I am taking all the dopamine hits I can. Today, its a day devoted solely to writing things. J was away overnight (late night karaoke and early morning DJ gig at a party downtown before the river dyeing and the parade had him catching some sleep in his car instead of driving all the way back to the northside after loading and unloading gear all night.) I slept in, made coffee, and started working on edits on some poem efforts from last weekend, fueled by Cadbury caramel eggs, which are frightfully cheaper than actual eggs this year.. Since my days are feeling cumbersome and prone to distractions, I've switched from daily poems to more chunky groups of poems on certain days. Right now, this works for the more sci-fi project underway (you can see some bits at IG in the past couple weeks.) I don't know how long they will keep going, but I am giving them some space to grow..
Every March I contemplate NAPOWRIMO and usually decide to do it, but I may sit it out this year. This clustering approach to writing is yielding nice results and the month of April is always a morass with things like taxes and my birthday anyway. I've also noted before how lonely it all feels...when I am just writing and posting normally I don't feel it or mind if it feels like poems get shot out into the universe with no response, but it feels especially lonely in a month that is supposed to be devoted to poems.

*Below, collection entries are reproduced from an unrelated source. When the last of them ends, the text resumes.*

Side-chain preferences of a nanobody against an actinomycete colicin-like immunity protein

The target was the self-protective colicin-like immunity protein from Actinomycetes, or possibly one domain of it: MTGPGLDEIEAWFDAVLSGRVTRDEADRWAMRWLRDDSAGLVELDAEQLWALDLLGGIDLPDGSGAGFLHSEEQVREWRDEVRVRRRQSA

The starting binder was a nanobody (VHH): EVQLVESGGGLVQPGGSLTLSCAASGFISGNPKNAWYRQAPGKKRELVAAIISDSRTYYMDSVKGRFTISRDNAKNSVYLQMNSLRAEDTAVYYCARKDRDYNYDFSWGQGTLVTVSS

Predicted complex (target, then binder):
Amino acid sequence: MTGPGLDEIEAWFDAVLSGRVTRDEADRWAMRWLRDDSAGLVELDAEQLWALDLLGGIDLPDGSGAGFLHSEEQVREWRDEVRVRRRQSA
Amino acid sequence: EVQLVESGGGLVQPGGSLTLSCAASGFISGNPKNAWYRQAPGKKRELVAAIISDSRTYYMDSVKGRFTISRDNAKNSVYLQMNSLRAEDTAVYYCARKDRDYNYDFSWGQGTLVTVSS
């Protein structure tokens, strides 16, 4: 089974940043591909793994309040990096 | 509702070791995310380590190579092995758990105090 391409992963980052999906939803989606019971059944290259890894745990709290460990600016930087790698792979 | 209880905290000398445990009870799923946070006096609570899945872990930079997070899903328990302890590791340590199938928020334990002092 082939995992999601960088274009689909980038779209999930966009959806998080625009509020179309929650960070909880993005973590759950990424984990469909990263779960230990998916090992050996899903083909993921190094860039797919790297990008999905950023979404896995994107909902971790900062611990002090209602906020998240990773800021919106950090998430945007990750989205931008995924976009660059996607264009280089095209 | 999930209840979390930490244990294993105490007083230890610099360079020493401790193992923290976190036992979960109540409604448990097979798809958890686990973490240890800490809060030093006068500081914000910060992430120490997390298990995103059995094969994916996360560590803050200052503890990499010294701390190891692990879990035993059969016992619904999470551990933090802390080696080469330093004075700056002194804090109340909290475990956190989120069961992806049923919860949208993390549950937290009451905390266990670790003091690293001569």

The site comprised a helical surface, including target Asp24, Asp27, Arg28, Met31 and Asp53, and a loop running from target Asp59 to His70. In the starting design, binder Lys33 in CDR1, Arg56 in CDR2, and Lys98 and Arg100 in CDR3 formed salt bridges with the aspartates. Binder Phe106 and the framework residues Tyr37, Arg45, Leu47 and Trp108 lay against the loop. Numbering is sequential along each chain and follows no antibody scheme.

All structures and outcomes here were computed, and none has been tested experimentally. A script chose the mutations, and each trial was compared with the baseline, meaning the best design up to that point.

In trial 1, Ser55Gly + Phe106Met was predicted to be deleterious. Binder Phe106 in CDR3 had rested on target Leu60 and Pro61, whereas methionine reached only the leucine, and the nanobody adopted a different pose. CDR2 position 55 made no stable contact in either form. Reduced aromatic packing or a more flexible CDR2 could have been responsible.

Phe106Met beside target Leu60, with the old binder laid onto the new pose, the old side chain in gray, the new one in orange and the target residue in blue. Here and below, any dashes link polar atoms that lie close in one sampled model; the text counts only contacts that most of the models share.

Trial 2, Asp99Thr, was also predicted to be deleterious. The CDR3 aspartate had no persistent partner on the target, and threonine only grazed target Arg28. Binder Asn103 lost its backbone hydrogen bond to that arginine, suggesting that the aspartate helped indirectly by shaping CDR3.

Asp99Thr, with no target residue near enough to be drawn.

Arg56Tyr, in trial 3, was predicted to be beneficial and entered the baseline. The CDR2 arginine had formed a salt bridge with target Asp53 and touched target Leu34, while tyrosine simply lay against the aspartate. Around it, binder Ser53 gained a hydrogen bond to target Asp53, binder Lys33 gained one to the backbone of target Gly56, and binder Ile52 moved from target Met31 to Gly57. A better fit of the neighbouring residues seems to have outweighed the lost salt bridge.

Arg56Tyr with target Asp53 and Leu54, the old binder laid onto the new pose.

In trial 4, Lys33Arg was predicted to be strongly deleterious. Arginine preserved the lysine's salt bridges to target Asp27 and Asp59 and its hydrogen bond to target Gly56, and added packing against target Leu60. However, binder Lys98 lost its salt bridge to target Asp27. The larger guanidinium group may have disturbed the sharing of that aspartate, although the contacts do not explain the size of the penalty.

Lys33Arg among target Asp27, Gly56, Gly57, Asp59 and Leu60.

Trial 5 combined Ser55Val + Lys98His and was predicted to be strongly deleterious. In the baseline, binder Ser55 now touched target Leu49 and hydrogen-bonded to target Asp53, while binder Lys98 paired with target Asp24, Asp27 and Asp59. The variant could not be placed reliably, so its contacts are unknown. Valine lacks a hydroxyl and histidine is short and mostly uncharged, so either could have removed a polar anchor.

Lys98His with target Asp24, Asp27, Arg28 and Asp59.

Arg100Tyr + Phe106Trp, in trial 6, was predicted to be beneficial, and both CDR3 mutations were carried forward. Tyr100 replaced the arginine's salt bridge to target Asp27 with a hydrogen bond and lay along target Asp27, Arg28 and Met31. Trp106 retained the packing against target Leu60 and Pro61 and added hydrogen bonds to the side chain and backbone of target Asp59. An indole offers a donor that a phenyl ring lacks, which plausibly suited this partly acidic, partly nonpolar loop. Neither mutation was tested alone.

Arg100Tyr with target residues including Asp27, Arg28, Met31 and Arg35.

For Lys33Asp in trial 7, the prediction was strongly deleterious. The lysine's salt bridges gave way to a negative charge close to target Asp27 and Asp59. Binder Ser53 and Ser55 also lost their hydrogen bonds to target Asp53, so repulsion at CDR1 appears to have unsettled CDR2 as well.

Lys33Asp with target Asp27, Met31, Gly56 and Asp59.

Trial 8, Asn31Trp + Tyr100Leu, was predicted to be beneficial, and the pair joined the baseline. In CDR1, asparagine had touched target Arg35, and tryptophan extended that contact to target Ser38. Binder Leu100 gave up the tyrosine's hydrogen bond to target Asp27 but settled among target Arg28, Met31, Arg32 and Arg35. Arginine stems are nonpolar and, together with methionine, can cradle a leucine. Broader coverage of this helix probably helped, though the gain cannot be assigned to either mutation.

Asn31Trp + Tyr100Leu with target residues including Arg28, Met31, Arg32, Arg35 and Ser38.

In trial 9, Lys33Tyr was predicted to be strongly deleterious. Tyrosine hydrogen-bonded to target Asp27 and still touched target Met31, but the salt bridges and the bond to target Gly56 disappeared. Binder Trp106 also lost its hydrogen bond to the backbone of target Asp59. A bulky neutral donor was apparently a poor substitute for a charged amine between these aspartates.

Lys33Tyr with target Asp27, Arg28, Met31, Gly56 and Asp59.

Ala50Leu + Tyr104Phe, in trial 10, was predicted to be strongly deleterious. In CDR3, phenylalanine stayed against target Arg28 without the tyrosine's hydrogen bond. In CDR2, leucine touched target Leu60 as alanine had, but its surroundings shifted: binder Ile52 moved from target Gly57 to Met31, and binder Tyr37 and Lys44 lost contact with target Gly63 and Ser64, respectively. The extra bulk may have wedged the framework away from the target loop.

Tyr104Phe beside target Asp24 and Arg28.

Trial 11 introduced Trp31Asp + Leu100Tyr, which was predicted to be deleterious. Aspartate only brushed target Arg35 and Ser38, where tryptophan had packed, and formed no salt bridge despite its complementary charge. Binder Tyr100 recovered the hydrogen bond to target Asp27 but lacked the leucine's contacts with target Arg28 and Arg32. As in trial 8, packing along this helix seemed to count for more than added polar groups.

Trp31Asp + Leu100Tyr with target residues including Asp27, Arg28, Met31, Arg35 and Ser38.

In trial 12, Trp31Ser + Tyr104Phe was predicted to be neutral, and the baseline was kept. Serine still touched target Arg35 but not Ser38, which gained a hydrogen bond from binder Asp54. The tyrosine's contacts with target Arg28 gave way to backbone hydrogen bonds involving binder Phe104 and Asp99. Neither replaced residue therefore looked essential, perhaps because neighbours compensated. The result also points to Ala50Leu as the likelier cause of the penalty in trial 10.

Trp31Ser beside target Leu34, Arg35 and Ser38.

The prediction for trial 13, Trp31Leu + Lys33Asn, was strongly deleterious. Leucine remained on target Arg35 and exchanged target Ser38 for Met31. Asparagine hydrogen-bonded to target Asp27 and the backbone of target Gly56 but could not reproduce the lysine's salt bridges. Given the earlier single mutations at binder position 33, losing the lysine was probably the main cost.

We got out this week to see a couple films (an Eraserhead screening at Alamo and The Rule of Jenny Pen, which looks more like horror but is actually more like creepy bullying story in a care facility, which is perhaps more terrifying than expected.) We also went to see the Beetlejuice musical for the second go, this time with friends and non-nosebleed seats, which was made even more enjoyable since I know the entire soundtrack by heart.